● Task to complete: Copy the lines below exactly, starting at the line that contains "Gln28Leu + Tyr31Phe near" and stopping after the last line, and include no other lines.

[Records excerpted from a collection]

********

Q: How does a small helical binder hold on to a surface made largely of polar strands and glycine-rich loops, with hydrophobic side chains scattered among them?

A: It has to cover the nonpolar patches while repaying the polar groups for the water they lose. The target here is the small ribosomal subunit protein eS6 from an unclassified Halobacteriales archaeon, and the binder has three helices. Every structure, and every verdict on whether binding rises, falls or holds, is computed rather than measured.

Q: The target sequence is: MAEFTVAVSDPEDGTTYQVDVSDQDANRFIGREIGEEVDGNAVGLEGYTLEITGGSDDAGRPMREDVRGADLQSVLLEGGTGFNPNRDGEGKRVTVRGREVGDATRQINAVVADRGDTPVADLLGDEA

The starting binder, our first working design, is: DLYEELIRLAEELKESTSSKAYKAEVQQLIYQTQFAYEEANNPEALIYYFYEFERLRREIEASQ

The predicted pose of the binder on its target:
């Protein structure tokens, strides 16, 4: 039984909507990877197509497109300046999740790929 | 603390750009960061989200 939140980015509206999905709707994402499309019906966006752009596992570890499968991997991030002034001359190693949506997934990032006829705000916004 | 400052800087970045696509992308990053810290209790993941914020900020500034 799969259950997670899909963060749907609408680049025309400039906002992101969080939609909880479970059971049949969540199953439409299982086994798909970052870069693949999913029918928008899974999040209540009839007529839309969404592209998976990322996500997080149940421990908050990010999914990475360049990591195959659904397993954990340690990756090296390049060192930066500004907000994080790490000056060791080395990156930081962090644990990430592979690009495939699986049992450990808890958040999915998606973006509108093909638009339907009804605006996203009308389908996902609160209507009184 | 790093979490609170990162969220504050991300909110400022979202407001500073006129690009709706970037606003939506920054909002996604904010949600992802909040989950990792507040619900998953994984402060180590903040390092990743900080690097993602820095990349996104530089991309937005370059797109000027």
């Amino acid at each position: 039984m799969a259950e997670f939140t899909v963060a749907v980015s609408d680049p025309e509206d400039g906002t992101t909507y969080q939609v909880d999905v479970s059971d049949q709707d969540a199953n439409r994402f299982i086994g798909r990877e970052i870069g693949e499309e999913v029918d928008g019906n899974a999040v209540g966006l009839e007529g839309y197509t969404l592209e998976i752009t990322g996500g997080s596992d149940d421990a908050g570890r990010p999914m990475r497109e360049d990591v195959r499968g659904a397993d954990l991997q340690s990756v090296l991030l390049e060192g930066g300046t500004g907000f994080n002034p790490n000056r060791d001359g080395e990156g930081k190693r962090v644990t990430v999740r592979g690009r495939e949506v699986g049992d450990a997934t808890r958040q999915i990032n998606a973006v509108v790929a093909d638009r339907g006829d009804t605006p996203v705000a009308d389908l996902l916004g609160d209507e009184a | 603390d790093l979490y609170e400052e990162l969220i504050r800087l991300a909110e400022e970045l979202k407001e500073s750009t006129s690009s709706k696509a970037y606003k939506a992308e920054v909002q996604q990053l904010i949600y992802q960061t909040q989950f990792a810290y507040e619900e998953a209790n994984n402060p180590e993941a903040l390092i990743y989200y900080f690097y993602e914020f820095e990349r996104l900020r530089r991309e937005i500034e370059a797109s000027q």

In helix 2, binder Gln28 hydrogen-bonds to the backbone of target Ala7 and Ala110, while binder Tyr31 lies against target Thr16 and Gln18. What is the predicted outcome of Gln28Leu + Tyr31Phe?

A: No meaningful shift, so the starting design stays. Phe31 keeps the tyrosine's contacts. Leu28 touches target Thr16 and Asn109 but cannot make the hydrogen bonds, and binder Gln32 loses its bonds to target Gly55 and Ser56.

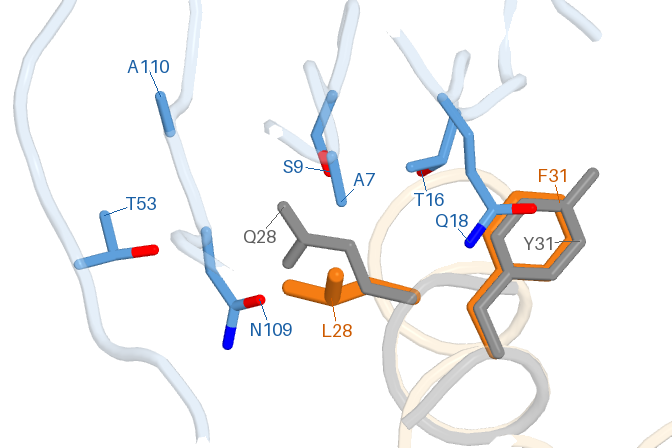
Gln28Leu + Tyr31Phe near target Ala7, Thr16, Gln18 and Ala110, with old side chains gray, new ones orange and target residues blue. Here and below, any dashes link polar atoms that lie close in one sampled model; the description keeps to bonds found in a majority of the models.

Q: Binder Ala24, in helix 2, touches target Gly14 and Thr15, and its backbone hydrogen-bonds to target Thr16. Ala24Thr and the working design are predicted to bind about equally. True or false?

********

● Exercise solution:
Gln28Leu + Tyr31Phe near target Ala7, Thr16, Gln18 and Ala110, with old side chains gray, new ones orange and target residues blue. Here and below, any dashes link polar atoms that lie close in one sampled model; the description keeps to bonds found in a majority of the models.

Q: Binder Ala24, in helix 2, touches target Gly14 and Thr15, and its backbone hydrogen-bonds to target Thr16. Ala24Thr and the working design are predicted to bind about equally. True or false?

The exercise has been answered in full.